The fact that a Nauru-registered bank is at the center of this new money laundering scandal is not surprising: Late last year, Viktor Melnikov, deputy chairman of Russia’s Central Bank, told the Washington Post that US$70 billion was transferred in 1998 from Russian banks to the accounts of banks chartered on Nauru (see the Monitor, October 29, 1999). Earlier this year, in response to charges that it had become a laundering center for “dirty” Russian money, Nauru announced it would review its banking system (Moscow Times, February 10). During the Group of Seven meeting in Japan in July, the leading industrialized nations announced they would take tough new measures against money laundering and might cut off banking relations with some offending countries. The previous month, the G-7’s Financial Action Task Force put both Nauru and Russia on a list of financial centers deemed “uncooperative” in the fight against money laundering (Moscow Times, July 11).

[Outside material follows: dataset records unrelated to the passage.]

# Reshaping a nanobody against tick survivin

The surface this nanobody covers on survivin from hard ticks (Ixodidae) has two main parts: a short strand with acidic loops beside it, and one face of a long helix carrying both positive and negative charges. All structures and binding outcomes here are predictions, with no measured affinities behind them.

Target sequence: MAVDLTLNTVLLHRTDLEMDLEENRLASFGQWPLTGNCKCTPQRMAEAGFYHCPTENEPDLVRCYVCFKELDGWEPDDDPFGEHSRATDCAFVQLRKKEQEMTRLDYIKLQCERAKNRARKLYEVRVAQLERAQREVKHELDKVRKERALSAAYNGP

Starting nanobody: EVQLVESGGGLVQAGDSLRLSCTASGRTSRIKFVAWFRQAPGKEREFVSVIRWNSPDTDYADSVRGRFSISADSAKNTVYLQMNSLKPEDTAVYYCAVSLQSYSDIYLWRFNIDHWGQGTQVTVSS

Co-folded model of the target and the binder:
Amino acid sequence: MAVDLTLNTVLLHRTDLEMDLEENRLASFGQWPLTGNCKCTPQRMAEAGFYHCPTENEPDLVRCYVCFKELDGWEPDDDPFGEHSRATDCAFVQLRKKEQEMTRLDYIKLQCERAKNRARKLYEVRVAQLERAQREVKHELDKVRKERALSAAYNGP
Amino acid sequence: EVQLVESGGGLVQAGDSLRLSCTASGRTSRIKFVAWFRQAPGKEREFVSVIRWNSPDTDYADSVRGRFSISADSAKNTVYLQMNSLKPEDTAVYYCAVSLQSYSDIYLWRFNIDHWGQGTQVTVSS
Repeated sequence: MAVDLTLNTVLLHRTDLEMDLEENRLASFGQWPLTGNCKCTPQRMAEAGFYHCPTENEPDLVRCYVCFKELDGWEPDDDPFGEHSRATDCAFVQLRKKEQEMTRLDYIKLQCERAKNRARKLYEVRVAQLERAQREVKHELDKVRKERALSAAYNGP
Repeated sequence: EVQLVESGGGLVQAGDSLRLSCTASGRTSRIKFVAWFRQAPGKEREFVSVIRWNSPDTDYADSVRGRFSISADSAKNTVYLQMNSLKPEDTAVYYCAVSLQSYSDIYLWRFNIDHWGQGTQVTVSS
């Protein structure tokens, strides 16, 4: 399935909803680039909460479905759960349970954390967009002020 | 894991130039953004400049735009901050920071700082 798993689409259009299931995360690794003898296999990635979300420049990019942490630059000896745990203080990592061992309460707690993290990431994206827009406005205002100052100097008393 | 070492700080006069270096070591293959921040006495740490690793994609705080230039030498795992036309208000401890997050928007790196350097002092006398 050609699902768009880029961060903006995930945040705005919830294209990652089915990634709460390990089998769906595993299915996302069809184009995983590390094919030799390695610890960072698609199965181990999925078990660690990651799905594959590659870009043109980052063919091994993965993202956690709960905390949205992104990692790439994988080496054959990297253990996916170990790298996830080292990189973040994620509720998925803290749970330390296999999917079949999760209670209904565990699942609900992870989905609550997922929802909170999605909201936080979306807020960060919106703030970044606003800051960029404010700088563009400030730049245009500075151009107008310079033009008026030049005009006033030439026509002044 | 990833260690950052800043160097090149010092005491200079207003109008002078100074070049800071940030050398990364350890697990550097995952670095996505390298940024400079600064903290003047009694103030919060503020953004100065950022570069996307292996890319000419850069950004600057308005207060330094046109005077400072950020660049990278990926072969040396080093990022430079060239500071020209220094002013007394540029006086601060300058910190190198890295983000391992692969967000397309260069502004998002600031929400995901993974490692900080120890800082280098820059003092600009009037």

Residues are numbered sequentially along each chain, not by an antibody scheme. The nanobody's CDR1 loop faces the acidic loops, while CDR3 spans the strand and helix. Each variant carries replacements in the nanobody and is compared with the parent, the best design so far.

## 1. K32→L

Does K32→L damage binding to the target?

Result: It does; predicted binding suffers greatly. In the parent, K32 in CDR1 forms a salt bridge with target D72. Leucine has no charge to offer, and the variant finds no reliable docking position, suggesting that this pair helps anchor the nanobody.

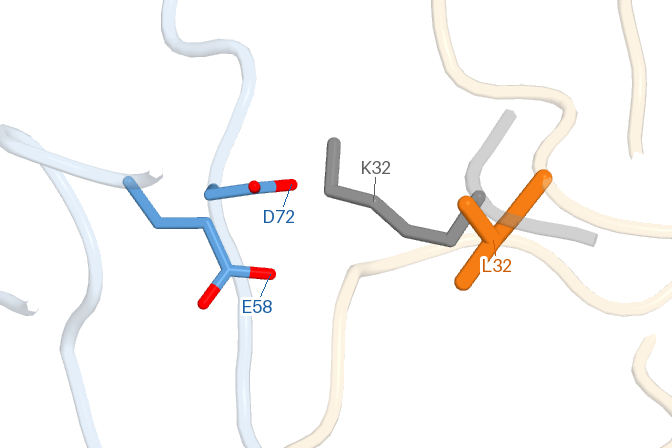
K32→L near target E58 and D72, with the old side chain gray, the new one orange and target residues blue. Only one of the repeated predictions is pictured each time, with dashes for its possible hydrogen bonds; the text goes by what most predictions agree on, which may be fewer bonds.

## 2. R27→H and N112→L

This latest scandal comes on the heels of allegations that money from the IMF’s US$4.8 billion “stabilization credit” to Russia in the summer of 1998 was diverted to various banks, including BONY (see the Monitor, July 17, 25, 31). Last week, Mlada fronta DNES, the largest-circulation daily newspaper in the Czech Republic, reported that the Czech law enforcement authorities had evidence that money from the IMF credit was laundered in American banks. The paper quoted unnamed Czech counterintelligence officials as saying that last summer they discovered a network of questionable financial transactions between BONY and the Prague affiliates of Komercni Banka and Invedticni a postovni banka, and that these transactions turned out to be part of an operation to launder IMF money bound for Russia. The Czech authorities reportedly informed the FBI of their findings. The Czech paper, quoting sources in the Czech police, reported that funds were still being moved between BONY and accounts in Czech banks belonging to Russian citizens. The article linked the money laundering activities involving the Czech banks with Semyon Mogilevich, an alleged Russian mobster who reportedly laundered money through BONY (Russian agencies, August 3; see also the Monitor, August 27, October 6, 1999). Mogilevich was deported from the Czech Republic in 1995, after which he reportedly he began operating out of Budapest. Earlier this year, an interview with Moskovskie novosti, he denied all the allegations against him, saying he was simply a wheat trader (see the Monitor, February 22).